Gela, i veterani contro le strategie dell’Eni «Il sogno di Mattei non era la Green Rafinery»

Che l’accordo firmato il 21 ottobre a Roma, sul nuovo piano industriale della Raffineria di Gela, dai vertici Eni, dalla Regione Siciliana, dal Comune di Gela e dai sindacati confederali non fosse piaciuto alla cittadinanza era piuttosto palese. Persino alcuni consiglieri comunali hanno ammonito con un documento l’amministrazione a non firmare il successivo atto previsto per il 6 novembre. Ma che anche l’associazione Pionieri e Veterani Eni si schierasse contro l’ex datore di lavoro è una notizia nuova ed inaspettata.

La presa di distanza giunge durante la commemorazione per il 52esimo anniversario della morte di colui che più di tutti ha creduto nell’idea di portare l’industria in un territorio finora prettamente agricolo. «Enrico Mattei ha rappresentato il progresso a Gela – dice Giuseppe Lisciandra, presidente dell’associazione – A distanza di 52 anni stiamo subendo un regresso della Raffineria e del petrolio. Adesso è solamente un colosso d’argilla, prima era un colosso d’acciaio». Dopo aver celebrato una messa nella chiesa di San Giovanni Evangelista, proprio nel quartiere fortemente voluto dal dirigente pubblico, gli anziani soci dell’associazione hanno deposto di mattina una corona d’alloro ai piedi del sorridente busto dell’uomo soprannominato “faccia di pietra”.

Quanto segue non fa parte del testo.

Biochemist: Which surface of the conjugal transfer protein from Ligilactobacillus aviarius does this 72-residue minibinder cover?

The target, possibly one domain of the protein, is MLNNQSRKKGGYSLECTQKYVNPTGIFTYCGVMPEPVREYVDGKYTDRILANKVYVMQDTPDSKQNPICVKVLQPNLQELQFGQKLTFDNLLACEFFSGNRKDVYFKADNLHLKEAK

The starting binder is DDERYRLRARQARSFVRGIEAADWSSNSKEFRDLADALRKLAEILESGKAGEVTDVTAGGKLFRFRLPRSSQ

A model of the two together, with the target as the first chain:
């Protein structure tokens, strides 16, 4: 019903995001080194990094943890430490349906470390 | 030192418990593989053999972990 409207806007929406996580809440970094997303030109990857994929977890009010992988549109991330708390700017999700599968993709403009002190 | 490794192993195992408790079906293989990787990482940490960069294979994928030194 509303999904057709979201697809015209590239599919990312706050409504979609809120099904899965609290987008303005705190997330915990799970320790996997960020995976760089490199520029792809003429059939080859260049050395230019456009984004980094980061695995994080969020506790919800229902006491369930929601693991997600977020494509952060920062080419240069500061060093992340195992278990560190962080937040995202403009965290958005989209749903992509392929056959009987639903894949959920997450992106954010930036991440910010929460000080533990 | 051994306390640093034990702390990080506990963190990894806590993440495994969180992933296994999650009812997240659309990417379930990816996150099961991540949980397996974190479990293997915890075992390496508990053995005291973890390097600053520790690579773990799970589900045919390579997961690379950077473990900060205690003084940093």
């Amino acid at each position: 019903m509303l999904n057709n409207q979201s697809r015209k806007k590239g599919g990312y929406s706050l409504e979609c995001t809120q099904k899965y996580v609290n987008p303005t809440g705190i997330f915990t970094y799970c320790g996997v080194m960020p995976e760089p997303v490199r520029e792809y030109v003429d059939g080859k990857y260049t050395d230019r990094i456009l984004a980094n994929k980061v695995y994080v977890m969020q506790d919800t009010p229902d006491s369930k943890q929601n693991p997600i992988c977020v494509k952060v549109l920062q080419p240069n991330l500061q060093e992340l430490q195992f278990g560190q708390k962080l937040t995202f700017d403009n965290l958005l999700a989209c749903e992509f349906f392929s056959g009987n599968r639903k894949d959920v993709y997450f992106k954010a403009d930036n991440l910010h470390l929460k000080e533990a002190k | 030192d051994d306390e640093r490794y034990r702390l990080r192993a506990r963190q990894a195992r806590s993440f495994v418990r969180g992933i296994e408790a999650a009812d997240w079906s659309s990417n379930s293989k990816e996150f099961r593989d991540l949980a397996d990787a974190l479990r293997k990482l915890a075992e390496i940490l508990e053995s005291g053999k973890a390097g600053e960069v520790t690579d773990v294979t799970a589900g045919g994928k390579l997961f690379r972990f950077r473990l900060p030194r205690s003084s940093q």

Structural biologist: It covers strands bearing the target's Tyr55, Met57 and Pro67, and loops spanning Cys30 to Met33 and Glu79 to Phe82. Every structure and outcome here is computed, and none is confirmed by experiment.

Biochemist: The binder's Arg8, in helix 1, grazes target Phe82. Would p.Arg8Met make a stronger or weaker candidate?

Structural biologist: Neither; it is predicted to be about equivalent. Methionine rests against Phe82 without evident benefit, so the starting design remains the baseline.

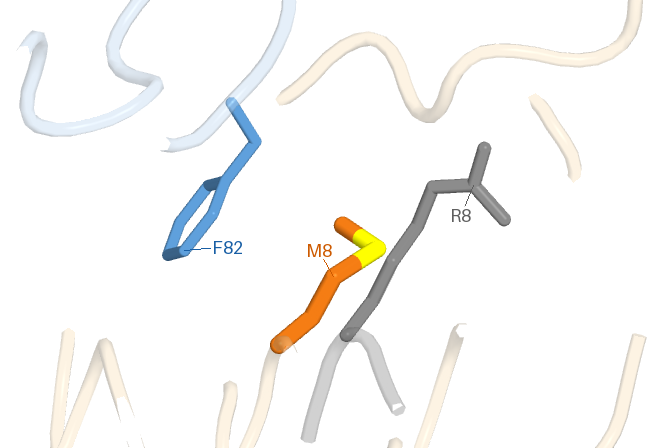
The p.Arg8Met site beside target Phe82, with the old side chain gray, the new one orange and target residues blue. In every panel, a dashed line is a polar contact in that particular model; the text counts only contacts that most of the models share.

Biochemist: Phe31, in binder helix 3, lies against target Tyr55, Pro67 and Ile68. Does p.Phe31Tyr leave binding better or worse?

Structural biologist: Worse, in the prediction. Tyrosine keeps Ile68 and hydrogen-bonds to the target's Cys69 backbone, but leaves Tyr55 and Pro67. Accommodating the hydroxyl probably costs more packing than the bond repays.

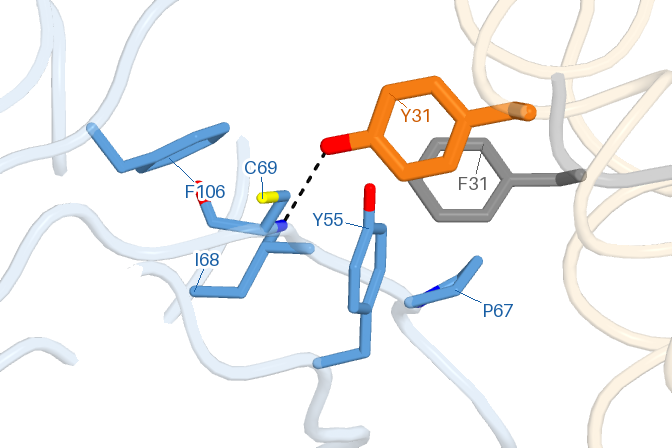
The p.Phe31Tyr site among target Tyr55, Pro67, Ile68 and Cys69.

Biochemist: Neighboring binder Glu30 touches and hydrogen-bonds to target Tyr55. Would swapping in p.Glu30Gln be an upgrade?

Cosa c’è che non va nella Green Rafinery e nelle trivellazioni offshore previste? Perché il nuovo piano sbriciola il sogno di Mattei? «L’idea dell’Eni era quella di trovare ricchezze naturali e lì portare ricchezze di civiltà – spiega Rosario Costa, un altro portavoce – Invece così si comporta da commerciante, tra l’altro con risorse non proprie, e non da impresario pronto a sostenere i costi di un’impresa». Altri vecchi lavoratori si lasciano andare rievocando i bei tempi andati. Uno racconta di aver stretto la mano «all’ingegnere» come avesse toccato un santo o una reliquia. «Quando sono stato assunto io – continua Costa – era il 1975 ed ero la matricola 4.400. Prima attiravamo i forestieri che venivano a lavorare da noi, adesso sono i nostri concittadini che vanno via». Altri tempi, altri numeri, altra forza contrattuale.

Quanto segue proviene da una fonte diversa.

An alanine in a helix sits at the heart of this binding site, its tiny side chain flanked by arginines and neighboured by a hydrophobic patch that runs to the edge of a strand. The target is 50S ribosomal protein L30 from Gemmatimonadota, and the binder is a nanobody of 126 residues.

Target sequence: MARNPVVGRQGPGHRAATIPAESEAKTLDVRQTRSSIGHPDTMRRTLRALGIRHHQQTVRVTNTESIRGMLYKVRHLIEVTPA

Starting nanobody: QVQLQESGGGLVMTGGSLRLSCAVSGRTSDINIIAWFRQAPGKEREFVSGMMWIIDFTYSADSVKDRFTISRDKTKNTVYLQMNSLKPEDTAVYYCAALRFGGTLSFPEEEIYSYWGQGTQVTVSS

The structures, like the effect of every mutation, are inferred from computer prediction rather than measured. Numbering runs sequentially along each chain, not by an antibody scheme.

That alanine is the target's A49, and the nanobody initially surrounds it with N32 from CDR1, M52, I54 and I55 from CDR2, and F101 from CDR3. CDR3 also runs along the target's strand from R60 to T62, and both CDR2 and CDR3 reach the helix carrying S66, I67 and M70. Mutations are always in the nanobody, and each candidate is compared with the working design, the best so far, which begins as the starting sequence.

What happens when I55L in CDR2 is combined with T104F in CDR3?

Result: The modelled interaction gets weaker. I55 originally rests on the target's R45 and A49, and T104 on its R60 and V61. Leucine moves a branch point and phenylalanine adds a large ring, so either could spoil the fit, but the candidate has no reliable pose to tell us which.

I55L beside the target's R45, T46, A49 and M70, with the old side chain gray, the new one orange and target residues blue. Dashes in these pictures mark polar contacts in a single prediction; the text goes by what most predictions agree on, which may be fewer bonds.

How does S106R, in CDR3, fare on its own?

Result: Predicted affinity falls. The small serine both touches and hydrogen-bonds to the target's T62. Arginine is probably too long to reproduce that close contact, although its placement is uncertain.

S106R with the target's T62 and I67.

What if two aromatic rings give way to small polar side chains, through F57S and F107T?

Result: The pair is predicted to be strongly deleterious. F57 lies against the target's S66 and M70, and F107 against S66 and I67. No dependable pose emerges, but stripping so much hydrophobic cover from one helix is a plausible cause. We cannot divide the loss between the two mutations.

Il governo regionale ha gridato alla vittoria per aver «costretto» l’Eni a mantenere gli attuali livelli occupazionali. Ma il processo di smantellamento degli impianti e la riduzione del numero dei lavoratori sono processi in atto da oltre 20 anni. Lo conferma ancora una volta il veterano Costa. «L’indotto sopravviveva con quelle quattro ferraglie che l’Eni si ostina a tenere. Su 100 operai manco il 50 per cento lavorava. Come si poteva andare avanti con una sola linea di raffinazione in marcia su tre?». Pare impossibile che una multinazionale energetica come quella rappresentata dal cane a sei zampe possa tenere un sito del genere in queste condizioni. «Rimangono – conclude Costa – per non dover fare le bonifiche che gli spetterebbero per legge se abbandonassero il territorio».